Told  /  Media Criticism

Queer Teenage Feminists on the Printed Page, 1973 to 2023

How lesbian teenagers forged community bonds and found connection through magazines.

Numerous queer teenagers wrote to adult feminist publications in the 1970s in search of queer community, particularly looking for queer adult mentors. As shown through the pages of the underground feminist press, teenage lesbians were often marginalized from gay bars, LGBTQ+ groups, and gay coffee houses that pushed them to the periphery as protection from unfounded accusations of pedophilia. As Del Martin and Phyllis Lyon argued in their article “The Realities of Lesbianism,” without the ability to socialize within a queer-supportive community, young lesbians would be forced to turn to “unsavory areas of a city” where prostitution and drug addiction thrived. While it is difficult to find statistics that document queerness as a source of teenage runaways in this era, the national Runaway and Homeless Youth Act was established in 1974 to address growing rates of runaways that were represented in the media as rooted in “juvenile delinquency.” Recent studies have found that LGBTQ young adults ages 18 to 25 have more than twice the risk of being homeless than their heterosexual peers, amounting to 20% of the young adult homeless population. These statistics were likely comparable if not worse in this early era of gay liberation when corporal punishment and forcible conversion were far more common. Teens’ letters written to feminist newspapers in search of queer mentors convey the precariousness and loneliness of their problematic home situations.

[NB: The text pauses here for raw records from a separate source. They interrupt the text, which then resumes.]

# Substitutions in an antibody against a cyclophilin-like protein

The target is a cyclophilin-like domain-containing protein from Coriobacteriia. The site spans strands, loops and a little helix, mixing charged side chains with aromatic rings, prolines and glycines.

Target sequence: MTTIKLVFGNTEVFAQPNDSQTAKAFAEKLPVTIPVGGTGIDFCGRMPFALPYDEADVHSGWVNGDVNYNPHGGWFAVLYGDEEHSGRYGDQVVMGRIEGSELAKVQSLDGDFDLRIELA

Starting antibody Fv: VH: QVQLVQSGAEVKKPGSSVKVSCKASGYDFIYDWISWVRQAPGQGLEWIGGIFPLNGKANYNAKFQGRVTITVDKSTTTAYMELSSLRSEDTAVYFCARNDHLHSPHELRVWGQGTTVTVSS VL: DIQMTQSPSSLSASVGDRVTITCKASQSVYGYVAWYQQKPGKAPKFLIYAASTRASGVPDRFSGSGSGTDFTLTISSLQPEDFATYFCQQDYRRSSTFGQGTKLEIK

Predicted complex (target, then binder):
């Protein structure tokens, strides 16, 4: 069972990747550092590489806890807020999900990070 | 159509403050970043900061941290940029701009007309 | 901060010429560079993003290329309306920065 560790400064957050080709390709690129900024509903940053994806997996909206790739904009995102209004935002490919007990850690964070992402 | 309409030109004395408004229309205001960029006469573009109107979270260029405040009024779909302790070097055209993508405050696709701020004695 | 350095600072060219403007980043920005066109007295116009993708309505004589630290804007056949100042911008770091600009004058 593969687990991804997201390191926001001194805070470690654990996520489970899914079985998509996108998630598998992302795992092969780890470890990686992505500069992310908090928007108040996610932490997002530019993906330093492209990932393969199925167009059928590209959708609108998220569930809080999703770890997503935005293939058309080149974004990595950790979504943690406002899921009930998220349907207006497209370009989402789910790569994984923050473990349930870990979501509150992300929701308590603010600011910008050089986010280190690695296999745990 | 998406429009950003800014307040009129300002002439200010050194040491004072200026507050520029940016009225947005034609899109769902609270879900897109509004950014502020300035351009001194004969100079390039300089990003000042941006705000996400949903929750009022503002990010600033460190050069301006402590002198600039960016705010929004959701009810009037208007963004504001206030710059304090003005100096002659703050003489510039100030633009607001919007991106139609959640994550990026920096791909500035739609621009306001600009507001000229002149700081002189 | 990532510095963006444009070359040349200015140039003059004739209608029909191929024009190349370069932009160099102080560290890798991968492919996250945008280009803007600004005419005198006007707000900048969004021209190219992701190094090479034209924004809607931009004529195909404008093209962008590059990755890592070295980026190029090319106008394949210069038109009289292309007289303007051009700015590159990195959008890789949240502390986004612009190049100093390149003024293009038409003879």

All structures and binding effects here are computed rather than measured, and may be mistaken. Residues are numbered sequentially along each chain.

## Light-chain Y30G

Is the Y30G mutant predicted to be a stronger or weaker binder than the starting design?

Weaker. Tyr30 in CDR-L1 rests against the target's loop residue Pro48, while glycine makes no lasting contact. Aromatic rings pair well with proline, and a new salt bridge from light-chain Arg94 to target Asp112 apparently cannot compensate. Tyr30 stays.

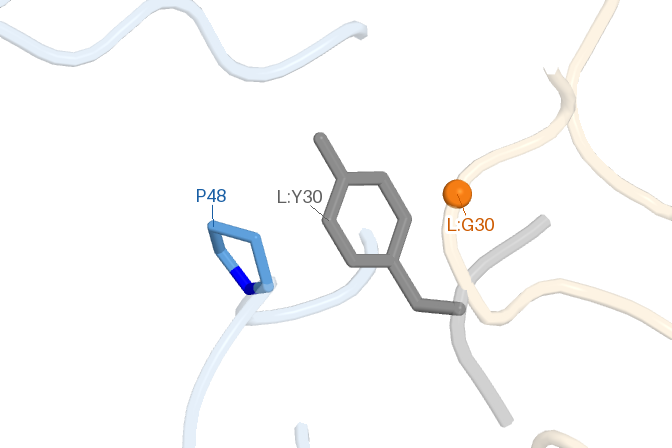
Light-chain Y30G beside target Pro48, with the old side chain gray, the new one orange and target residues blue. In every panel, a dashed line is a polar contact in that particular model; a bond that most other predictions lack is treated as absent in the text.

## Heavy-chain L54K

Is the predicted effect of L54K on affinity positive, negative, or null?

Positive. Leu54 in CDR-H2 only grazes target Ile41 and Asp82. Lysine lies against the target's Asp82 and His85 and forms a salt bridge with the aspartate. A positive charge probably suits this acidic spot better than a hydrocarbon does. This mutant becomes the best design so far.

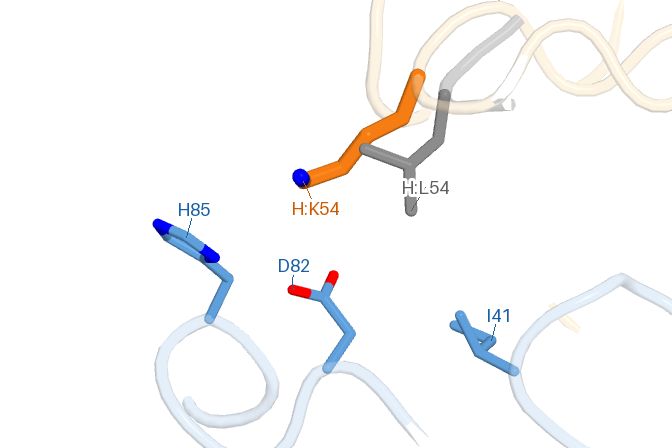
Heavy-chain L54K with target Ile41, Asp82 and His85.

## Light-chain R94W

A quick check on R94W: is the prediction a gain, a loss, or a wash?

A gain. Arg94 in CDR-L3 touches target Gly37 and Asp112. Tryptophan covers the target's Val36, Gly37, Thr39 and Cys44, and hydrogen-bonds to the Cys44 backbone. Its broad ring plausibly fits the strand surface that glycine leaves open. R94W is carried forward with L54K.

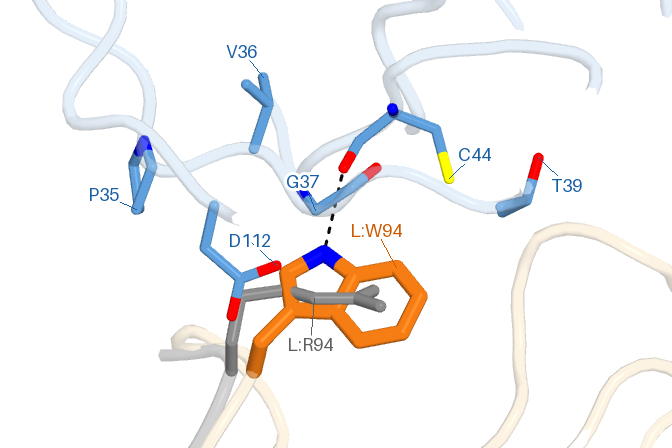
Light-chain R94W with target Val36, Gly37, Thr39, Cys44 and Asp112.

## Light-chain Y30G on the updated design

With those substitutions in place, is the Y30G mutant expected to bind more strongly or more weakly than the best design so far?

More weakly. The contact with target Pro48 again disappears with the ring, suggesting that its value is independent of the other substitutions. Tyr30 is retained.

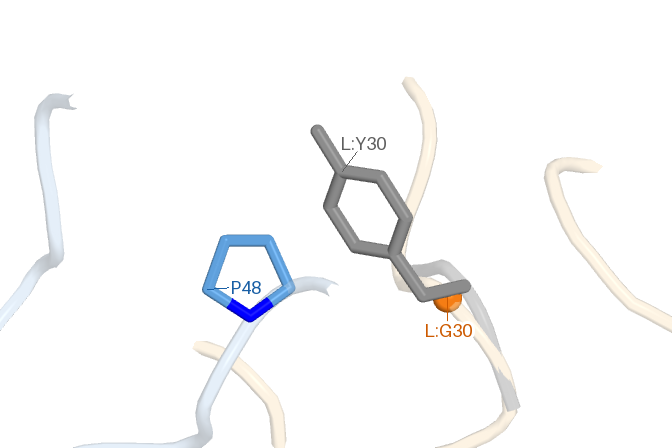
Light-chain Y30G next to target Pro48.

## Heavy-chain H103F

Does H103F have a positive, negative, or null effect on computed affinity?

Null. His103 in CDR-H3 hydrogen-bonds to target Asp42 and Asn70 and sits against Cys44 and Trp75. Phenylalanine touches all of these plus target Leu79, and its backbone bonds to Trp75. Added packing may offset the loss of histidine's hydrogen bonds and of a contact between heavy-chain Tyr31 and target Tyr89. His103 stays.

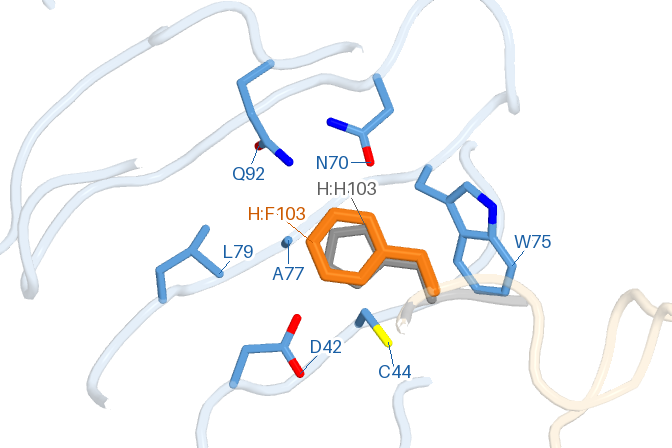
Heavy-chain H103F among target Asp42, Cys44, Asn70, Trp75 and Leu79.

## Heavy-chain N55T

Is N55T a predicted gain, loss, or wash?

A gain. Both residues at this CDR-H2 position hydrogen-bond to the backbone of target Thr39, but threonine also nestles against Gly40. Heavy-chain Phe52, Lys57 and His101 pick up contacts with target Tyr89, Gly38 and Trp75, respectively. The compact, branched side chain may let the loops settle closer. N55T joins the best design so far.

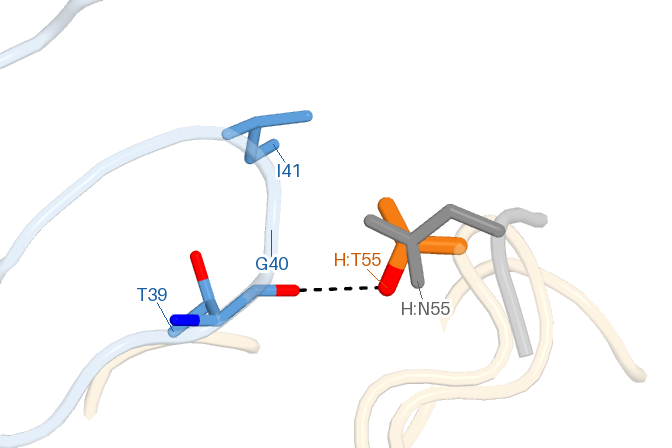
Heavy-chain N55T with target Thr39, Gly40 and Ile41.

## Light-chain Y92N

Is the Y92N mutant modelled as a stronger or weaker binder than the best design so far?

Queer teenage girls existed in a liminal space between youth and adulthood, and between feminist and LGBTQ+ movements—their accounts often describe being treated as too transient, too female, too young, or too dangerous for their issues to be taken seriously within queer collectives. As captured in writings by teenage lesbian feminists Lee Schwing and Helaine Harris, without political experiences through organizing or direct action, or “middle-class status experiences” like marriage and college, teenage runaways were often treated as lower-ranking than their older middle-class peers. Running away from home in search of queer mentors, teen lesbians sometimes struggled to find their roots at the crossroads of gay liberation, women’s liberation, and youth liberation.